### Description of the task
Of the material below, the lines to be retyped are those from the line containing "Scientist: What does N54E/F98W" through the line containing "Colleague: It is expected to reduce affinity.", inclusive; reproduce them exactly.

### Records provided
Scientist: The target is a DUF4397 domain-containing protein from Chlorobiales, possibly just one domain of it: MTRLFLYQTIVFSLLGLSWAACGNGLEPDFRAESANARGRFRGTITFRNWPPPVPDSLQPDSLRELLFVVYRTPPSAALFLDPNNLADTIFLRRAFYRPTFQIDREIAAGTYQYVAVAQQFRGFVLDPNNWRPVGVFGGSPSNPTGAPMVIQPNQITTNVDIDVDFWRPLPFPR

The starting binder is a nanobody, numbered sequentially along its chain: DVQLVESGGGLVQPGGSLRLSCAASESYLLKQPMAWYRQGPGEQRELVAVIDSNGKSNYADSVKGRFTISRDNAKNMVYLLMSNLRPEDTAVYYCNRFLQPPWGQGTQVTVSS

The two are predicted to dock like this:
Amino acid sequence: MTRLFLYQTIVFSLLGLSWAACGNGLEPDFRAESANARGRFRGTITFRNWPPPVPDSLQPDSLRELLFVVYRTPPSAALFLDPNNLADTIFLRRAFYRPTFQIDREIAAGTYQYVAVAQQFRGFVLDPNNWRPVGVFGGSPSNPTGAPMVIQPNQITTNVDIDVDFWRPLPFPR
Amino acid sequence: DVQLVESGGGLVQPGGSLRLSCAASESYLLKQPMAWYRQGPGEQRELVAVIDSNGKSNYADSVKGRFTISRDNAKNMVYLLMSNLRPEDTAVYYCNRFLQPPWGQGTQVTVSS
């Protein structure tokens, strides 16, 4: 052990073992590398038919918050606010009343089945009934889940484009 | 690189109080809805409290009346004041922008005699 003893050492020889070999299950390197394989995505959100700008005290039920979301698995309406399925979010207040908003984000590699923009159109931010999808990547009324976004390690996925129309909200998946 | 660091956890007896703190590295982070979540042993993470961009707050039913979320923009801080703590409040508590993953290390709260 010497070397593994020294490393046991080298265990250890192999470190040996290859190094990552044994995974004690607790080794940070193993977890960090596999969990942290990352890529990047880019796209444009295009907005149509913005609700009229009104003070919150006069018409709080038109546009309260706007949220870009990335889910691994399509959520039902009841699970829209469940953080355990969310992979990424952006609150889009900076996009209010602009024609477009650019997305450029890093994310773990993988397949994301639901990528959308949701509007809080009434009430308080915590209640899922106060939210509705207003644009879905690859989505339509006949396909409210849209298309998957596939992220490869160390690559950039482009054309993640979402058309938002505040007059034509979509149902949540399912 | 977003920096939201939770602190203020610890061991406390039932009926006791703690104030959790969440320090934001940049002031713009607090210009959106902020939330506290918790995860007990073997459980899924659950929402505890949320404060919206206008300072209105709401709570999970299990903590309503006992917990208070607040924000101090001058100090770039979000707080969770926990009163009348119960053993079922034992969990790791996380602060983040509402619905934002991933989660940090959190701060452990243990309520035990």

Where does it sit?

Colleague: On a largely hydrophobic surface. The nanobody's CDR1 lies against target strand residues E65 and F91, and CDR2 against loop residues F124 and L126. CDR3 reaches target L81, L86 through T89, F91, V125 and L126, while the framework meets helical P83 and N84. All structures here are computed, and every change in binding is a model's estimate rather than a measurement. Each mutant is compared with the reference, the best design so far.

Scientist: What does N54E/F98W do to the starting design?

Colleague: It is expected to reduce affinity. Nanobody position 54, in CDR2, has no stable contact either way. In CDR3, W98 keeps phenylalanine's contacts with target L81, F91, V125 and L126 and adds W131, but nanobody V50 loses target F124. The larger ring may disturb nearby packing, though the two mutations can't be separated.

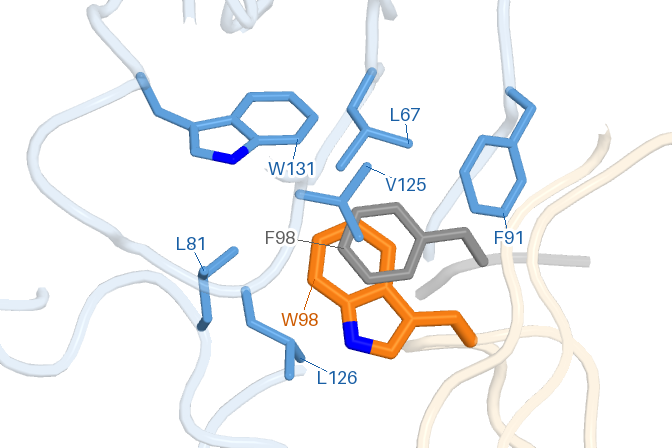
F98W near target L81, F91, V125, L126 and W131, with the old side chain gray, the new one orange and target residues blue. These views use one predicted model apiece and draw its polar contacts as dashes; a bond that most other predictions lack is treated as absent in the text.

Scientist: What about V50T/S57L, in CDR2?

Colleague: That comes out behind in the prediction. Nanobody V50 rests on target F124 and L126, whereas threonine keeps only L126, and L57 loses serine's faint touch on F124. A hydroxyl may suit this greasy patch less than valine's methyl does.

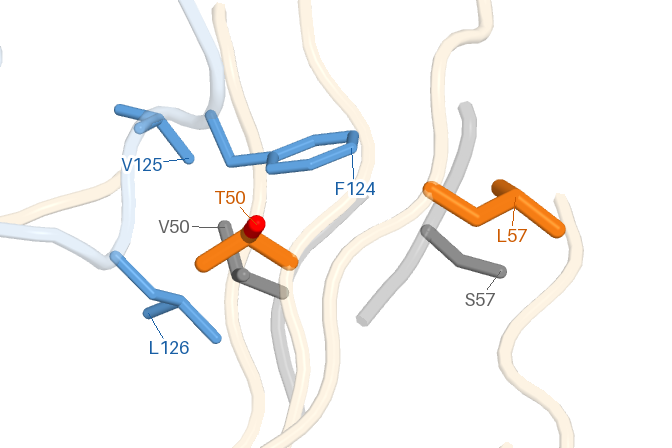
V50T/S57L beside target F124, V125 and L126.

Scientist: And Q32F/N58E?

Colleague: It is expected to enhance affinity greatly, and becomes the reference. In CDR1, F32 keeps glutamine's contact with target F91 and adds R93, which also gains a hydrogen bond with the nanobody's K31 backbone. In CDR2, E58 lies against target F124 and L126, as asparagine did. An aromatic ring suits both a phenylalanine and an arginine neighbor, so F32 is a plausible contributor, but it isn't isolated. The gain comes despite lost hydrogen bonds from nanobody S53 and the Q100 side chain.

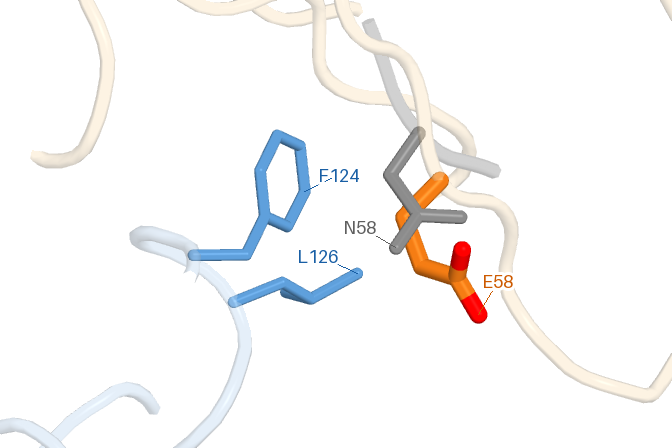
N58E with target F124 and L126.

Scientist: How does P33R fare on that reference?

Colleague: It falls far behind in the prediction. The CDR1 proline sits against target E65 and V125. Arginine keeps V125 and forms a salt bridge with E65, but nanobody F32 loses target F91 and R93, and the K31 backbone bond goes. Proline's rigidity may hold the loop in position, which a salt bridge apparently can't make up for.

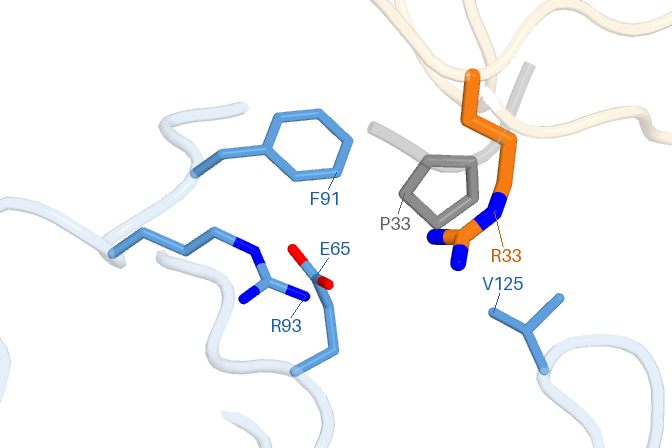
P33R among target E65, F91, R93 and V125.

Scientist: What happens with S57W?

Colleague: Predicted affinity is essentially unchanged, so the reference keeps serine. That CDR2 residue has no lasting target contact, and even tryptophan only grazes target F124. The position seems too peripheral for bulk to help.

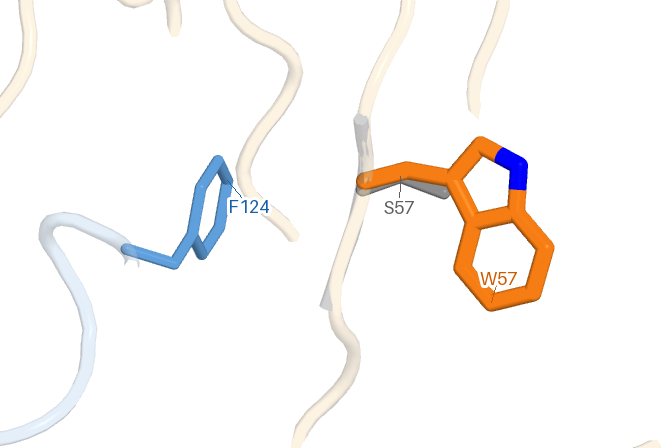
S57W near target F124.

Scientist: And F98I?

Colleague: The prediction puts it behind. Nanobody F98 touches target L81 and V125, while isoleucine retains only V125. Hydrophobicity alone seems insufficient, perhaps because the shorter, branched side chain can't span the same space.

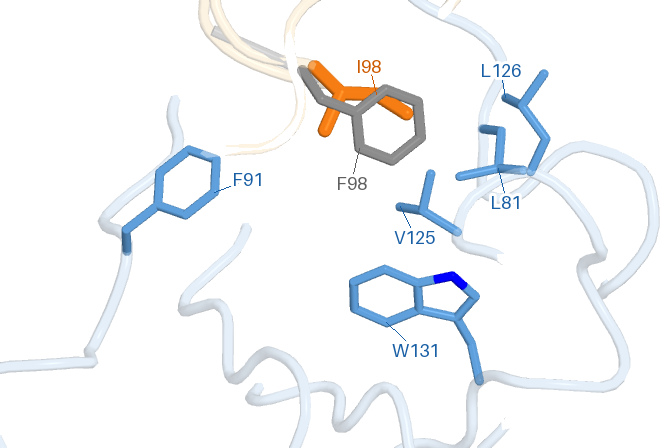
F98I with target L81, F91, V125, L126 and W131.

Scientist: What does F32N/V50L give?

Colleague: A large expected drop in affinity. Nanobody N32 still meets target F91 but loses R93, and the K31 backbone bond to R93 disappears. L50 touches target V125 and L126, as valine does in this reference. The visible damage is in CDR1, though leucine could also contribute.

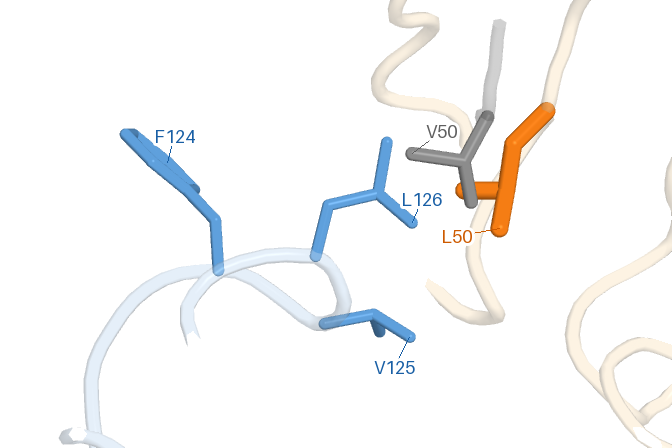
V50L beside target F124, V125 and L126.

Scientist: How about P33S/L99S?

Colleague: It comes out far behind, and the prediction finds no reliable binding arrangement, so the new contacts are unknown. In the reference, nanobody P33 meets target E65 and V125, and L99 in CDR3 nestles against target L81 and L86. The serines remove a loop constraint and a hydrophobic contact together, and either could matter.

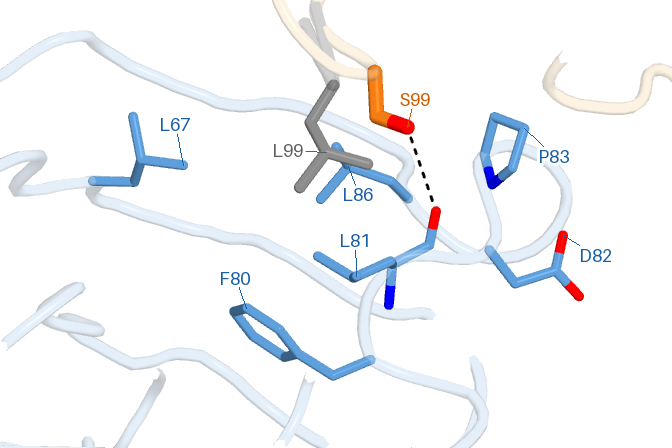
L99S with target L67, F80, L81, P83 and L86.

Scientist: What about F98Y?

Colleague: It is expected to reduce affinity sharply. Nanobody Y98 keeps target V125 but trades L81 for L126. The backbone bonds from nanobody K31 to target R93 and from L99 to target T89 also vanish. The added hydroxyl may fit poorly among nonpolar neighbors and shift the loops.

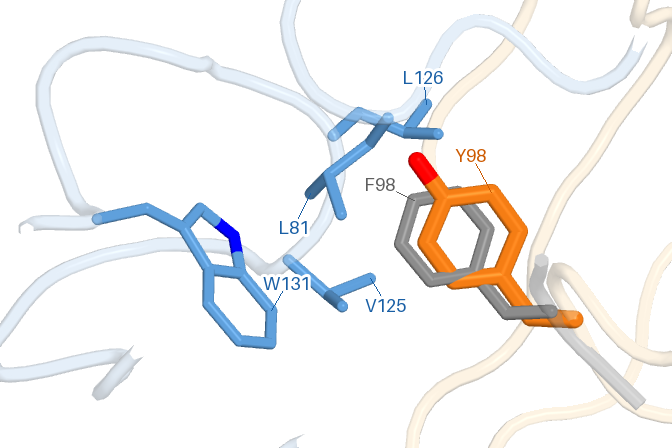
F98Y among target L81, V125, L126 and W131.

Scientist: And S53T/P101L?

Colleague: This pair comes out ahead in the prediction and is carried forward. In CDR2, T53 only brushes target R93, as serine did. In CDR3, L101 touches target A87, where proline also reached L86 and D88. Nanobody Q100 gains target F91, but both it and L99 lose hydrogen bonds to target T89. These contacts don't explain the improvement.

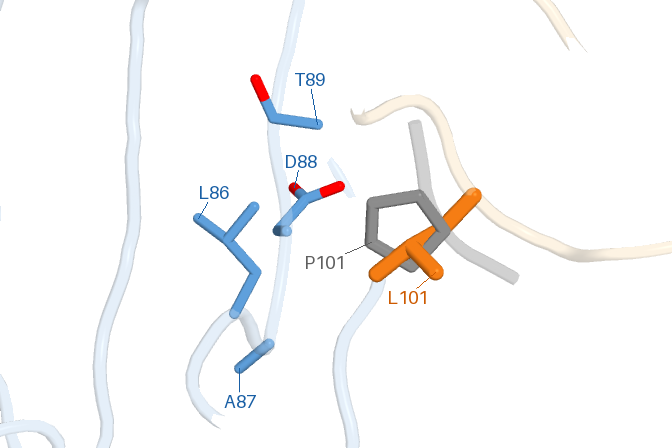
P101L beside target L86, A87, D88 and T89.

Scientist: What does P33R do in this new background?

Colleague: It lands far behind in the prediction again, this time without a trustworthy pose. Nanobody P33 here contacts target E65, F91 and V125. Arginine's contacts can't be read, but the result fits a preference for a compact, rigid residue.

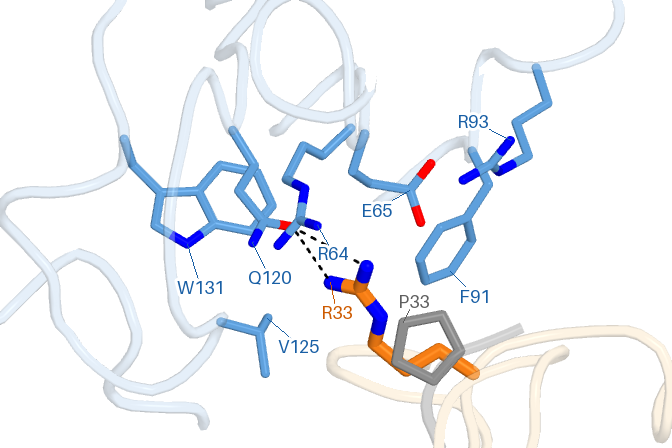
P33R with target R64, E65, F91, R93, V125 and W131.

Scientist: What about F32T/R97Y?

### Response area
Scientist: What does N54E/F98W do to the starting design?

Colleague: It is expected to reduce affinity. Nanobody position 54, in CDR2, has no stable contact either way. In CDR3, W98 keeps phenylalanine's contacts with target L81, F91, V125 and L126 and adds W131, but nanobody V50 loses target F124. The larger ring may disturb nearby packing, though the two mutations can't be separated.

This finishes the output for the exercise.